ACTIVITY:
Whenever the word "predictions" turns up in a line below, that line should be copied.
┌────────
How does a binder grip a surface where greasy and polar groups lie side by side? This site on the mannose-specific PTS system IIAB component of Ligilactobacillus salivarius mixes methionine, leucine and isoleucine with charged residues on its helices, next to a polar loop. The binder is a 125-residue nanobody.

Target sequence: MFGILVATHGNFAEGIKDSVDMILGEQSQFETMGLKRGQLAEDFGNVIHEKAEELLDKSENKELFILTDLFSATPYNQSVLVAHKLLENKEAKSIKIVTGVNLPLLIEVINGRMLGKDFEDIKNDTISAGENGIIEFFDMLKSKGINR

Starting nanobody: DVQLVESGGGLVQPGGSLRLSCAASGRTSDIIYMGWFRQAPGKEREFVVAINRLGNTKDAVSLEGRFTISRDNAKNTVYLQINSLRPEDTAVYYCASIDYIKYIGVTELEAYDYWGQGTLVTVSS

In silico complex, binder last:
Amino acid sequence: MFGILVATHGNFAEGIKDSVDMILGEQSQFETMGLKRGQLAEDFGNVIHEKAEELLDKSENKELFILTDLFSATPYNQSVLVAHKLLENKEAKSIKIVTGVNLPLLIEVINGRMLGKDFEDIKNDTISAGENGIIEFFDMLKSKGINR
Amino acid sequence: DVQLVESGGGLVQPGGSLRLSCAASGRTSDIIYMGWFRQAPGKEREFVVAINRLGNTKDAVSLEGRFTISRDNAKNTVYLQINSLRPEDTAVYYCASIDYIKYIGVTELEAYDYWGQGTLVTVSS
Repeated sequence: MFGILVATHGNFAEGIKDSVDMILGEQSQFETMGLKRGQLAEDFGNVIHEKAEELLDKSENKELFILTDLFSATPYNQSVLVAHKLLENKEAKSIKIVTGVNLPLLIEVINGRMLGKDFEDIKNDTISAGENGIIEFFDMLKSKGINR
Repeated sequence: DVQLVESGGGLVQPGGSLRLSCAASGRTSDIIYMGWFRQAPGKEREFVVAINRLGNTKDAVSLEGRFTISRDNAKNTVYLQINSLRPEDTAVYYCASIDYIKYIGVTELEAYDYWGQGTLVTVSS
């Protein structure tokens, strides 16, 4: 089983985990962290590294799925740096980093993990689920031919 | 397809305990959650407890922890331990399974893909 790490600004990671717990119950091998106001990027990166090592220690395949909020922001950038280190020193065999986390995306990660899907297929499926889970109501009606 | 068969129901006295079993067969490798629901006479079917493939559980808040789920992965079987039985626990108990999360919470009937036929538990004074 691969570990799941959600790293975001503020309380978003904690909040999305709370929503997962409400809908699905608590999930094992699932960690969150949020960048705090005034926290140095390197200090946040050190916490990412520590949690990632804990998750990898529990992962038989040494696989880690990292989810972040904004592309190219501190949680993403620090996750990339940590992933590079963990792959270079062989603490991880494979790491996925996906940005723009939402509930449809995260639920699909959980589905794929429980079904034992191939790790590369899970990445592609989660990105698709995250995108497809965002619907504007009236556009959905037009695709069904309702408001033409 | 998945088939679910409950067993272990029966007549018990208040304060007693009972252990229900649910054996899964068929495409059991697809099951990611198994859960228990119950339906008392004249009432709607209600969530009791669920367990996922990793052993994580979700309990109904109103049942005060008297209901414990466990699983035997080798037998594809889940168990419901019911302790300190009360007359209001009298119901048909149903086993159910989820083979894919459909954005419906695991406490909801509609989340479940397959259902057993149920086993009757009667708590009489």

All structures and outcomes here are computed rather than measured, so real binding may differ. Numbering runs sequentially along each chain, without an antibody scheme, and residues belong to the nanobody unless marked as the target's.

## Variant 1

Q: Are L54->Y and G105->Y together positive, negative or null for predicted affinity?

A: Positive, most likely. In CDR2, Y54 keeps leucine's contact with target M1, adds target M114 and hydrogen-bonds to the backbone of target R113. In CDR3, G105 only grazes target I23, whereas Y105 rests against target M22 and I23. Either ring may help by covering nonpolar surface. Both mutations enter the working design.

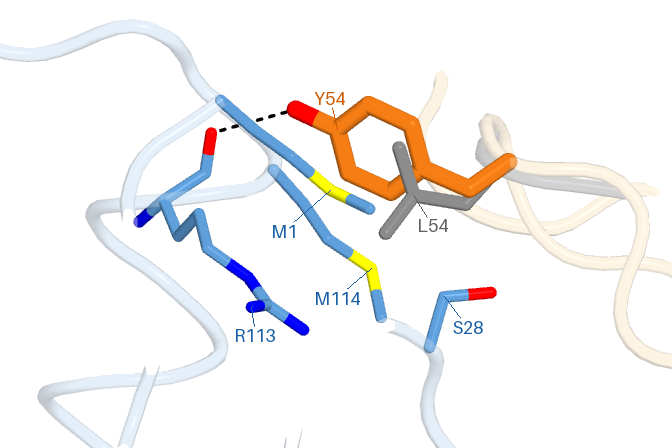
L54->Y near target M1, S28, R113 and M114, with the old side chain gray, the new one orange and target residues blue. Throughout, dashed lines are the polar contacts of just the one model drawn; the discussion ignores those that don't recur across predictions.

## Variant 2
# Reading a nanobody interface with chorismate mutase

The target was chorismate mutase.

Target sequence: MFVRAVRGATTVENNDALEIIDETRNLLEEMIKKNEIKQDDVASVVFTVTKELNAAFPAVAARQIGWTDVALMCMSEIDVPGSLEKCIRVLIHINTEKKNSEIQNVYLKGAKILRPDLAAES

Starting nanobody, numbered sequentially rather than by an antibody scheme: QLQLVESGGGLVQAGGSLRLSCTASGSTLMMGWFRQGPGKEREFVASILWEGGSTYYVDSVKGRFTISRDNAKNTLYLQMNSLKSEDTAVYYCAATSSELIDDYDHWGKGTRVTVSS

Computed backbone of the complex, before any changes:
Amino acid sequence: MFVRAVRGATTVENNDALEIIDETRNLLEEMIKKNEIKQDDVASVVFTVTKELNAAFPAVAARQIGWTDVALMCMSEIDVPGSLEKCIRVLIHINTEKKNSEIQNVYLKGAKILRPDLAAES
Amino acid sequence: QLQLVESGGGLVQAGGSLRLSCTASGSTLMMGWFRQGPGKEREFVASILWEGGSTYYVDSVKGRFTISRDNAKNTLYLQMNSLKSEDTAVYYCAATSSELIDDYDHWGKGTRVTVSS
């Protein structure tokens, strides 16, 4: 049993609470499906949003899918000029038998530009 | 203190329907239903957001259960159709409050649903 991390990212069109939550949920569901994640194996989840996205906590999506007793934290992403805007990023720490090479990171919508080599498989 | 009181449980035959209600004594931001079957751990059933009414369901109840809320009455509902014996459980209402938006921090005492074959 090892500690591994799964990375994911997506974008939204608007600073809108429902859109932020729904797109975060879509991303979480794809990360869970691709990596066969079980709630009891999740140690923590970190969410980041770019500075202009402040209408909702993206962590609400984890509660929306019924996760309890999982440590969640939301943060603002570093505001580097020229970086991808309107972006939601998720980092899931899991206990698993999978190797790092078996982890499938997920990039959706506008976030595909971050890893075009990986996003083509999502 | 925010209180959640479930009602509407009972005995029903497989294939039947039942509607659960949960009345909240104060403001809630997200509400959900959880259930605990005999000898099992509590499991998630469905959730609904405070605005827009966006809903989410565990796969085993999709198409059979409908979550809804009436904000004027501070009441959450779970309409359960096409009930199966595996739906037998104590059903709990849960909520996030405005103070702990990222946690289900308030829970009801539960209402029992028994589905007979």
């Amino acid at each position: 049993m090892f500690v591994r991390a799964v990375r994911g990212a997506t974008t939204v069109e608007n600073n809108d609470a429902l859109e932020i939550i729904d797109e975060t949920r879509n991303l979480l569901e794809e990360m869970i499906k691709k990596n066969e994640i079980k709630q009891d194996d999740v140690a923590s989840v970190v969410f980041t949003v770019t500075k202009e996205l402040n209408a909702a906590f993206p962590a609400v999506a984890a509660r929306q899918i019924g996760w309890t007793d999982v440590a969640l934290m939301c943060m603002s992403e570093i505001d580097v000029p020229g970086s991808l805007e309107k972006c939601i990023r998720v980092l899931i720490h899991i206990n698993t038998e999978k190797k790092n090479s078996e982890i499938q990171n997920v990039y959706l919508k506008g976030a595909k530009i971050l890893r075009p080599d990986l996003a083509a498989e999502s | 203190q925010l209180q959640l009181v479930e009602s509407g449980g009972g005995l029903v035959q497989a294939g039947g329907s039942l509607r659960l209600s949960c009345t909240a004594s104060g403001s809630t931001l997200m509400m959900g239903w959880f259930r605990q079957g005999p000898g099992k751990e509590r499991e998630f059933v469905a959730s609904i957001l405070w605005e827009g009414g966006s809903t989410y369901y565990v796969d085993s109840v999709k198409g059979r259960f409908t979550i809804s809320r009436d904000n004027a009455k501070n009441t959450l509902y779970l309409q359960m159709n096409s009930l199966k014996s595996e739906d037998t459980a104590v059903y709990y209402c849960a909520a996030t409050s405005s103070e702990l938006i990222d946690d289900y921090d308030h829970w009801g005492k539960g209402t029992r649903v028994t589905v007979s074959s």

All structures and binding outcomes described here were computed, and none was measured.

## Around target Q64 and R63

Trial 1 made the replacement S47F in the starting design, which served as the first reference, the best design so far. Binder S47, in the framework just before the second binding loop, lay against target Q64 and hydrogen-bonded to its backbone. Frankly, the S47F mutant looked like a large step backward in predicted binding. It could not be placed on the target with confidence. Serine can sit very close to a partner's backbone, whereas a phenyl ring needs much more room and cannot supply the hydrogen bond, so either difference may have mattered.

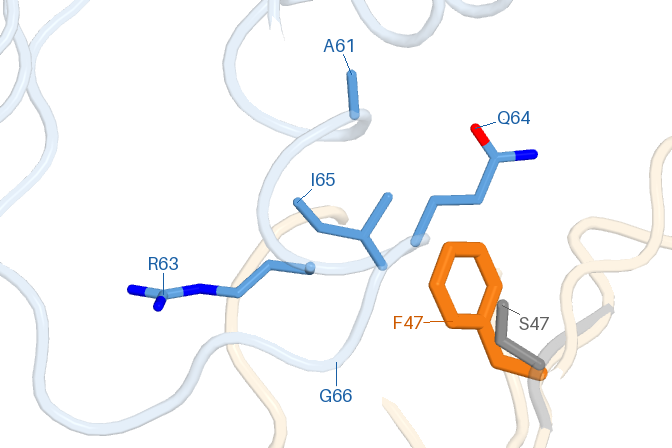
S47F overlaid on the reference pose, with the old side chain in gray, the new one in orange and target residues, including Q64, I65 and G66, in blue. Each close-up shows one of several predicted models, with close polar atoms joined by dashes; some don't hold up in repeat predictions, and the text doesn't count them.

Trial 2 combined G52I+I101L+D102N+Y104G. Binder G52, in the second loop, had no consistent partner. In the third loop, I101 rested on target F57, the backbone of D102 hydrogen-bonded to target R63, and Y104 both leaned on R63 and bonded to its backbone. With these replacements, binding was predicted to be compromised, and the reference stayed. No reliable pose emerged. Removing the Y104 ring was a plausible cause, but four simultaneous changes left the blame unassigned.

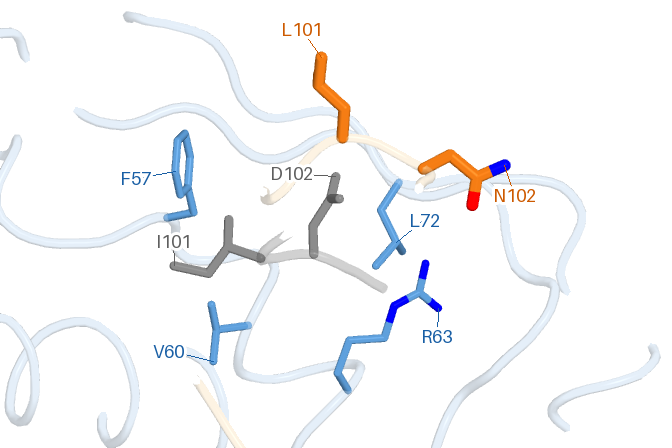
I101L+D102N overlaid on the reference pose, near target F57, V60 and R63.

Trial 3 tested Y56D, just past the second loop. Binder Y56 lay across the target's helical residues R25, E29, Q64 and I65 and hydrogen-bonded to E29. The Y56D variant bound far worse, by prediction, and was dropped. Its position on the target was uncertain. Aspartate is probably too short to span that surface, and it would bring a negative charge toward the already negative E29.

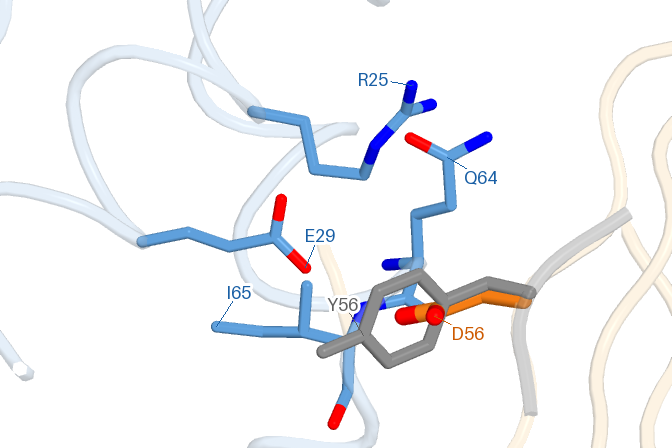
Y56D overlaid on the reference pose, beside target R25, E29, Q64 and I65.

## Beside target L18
└────────
THE COMPLETED TASK:
L54->Y near target M1, S28, R113 and M114, with the old side chain gray, the new one orange and target residues blue. Throughout, dashed lines are the polar contacts of just the one model drawn; the discussion ignores those that don't recur across predictions.
S47F overlaid on the reference pose, with the old side chain in gray, the new one in orange and target residues, including Q64, I65 and G66, in blue. Each close-up shows one of several predicted models, with close polar atoms joined by dashes; some don't hold up in repeat predictions, and the text doesn't count them.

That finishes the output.